Records supplied Block Start

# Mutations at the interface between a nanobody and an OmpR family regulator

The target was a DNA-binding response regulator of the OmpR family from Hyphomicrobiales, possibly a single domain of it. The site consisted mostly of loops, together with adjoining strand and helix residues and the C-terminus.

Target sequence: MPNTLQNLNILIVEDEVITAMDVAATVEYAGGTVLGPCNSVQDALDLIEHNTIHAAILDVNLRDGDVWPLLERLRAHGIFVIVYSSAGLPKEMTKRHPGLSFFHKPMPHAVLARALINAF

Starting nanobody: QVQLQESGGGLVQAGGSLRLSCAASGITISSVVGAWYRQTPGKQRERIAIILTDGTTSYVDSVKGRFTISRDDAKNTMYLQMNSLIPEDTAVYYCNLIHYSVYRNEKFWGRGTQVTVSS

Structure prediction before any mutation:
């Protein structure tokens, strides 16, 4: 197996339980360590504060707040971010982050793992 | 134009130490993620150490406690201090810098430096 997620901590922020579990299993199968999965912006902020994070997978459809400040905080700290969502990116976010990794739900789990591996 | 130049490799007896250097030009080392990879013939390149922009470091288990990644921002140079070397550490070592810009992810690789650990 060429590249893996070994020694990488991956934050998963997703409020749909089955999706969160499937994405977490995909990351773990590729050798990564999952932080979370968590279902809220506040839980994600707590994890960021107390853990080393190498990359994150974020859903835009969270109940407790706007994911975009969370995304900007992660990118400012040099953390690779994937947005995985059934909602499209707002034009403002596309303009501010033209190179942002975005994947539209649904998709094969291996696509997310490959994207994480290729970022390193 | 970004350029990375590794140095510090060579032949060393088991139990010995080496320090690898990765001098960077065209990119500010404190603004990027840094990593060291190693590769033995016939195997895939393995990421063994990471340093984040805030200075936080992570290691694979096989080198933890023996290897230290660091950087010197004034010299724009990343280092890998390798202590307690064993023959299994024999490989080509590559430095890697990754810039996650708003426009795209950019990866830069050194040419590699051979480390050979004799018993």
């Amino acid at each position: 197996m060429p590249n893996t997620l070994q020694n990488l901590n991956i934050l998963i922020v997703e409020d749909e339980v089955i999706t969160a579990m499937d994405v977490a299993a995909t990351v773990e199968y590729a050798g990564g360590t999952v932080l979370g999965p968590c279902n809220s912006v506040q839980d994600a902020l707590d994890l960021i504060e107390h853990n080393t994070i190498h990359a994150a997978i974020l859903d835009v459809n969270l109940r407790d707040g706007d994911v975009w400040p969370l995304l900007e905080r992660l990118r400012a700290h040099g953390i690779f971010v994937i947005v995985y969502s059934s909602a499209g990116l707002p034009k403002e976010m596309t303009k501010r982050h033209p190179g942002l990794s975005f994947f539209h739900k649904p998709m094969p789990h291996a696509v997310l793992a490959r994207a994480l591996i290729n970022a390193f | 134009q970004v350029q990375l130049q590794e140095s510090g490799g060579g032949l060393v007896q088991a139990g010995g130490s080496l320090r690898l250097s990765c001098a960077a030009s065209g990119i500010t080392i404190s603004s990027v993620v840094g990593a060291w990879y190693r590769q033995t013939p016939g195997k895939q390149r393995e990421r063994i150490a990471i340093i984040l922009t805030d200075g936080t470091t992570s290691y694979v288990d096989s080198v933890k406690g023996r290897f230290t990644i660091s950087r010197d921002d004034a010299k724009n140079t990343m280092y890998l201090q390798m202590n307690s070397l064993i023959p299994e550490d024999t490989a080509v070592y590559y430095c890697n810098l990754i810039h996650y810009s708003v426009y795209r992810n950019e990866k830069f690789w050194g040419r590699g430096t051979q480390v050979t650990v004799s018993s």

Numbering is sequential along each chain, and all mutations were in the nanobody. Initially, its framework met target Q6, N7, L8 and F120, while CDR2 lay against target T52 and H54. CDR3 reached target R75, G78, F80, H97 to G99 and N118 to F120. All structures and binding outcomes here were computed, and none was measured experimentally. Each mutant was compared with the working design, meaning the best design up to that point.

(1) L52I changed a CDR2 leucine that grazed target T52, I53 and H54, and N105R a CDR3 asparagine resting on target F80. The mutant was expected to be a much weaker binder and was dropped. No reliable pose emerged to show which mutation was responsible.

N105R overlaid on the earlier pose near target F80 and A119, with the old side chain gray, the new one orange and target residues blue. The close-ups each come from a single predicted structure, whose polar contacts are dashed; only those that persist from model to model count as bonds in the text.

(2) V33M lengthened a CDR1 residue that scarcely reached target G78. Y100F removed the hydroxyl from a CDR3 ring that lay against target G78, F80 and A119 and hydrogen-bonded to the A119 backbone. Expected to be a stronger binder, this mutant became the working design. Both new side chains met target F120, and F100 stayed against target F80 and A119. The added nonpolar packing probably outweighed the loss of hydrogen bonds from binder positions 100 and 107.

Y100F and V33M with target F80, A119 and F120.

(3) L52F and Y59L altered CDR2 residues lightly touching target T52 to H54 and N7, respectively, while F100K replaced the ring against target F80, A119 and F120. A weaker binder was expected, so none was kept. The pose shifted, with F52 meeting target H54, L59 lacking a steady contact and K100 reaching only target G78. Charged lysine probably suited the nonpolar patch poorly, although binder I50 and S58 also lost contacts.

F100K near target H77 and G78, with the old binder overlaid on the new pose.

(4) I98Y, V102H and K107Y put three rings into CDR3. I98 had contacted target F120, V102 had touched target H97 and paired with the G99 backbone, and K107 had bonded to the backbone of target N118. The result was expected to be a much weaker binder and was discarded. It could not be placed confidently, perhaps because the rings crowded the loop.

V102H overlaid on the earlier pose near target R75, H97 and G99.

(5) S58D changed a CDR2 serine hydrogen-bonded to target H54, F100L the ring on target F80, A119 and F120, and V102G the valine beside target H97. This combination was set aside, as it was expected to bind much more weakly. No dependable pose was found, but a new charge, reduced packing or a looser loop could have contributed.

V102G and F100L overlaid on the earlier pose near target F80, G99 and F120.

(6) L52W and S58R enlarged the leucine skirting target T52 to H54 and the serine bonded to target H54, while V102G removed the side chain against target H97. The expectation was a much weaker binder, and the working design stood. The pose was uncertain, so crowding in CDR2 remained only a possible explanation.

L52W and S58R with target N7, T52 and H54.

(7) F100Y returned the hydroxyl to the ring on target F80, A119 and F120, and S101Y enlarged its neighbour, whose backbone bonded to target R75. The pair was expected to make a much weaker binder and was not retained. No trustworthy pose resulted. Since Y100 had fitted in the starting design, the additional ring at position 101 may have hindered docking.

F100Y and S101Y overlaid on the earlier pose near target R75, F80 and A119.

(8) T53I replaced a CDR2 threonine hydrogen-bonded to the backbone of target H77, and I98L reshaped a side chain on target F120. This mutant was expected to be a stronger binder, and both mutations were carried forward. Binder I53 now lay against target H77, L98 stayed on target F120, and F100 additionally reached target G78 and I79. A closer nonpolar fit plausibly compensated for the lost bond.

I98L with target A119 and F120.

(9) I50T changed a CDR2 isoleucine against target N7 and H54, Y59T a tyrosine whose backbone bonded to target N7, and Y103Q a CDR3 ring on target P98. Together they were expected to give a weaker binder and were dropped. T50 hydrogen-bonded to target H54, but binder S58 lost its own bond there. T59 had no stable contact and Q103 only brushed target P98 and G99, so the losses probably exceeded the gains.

Records supplied Block End

** Problem to work on **
An exact repetition of the material above is required, from its first line through the line holding "Structure prediction before", with nothing added.

** Solution for this exercise **
# Mutations at the interface between a nanobody and an OmpR family regulator

The target was a DNA-binding response regulator of the OmpR family from Hyphomicrobiales, possibly a single domain of it. The site consisted mostly of loops, together with adjoining strand and helix residues and the C-terminus.

Target sequence: MPNTLQNLNILIVEDEVITAMDVAATVEYAGGTVLGPCNSVQDALDLIEHNTIHAAILDVNLRDGDVWPLLERLRAHGIFVIVYSSAGLPKEMTKRHPGLSFFHKPMPHAVLARALINAF

Starting nanobody: QVQLQESGGGLVQAGGSLRLSCAASGITISSVVGAWYRQTPGKQRERIAIILTDGTTSYVDSVKGRFTISRDDAKNTMYLQMNSLIPEDTAVYYCNLIHYSVYRNEKFWGRGTQVTVSS

Structure prediction before any mutation:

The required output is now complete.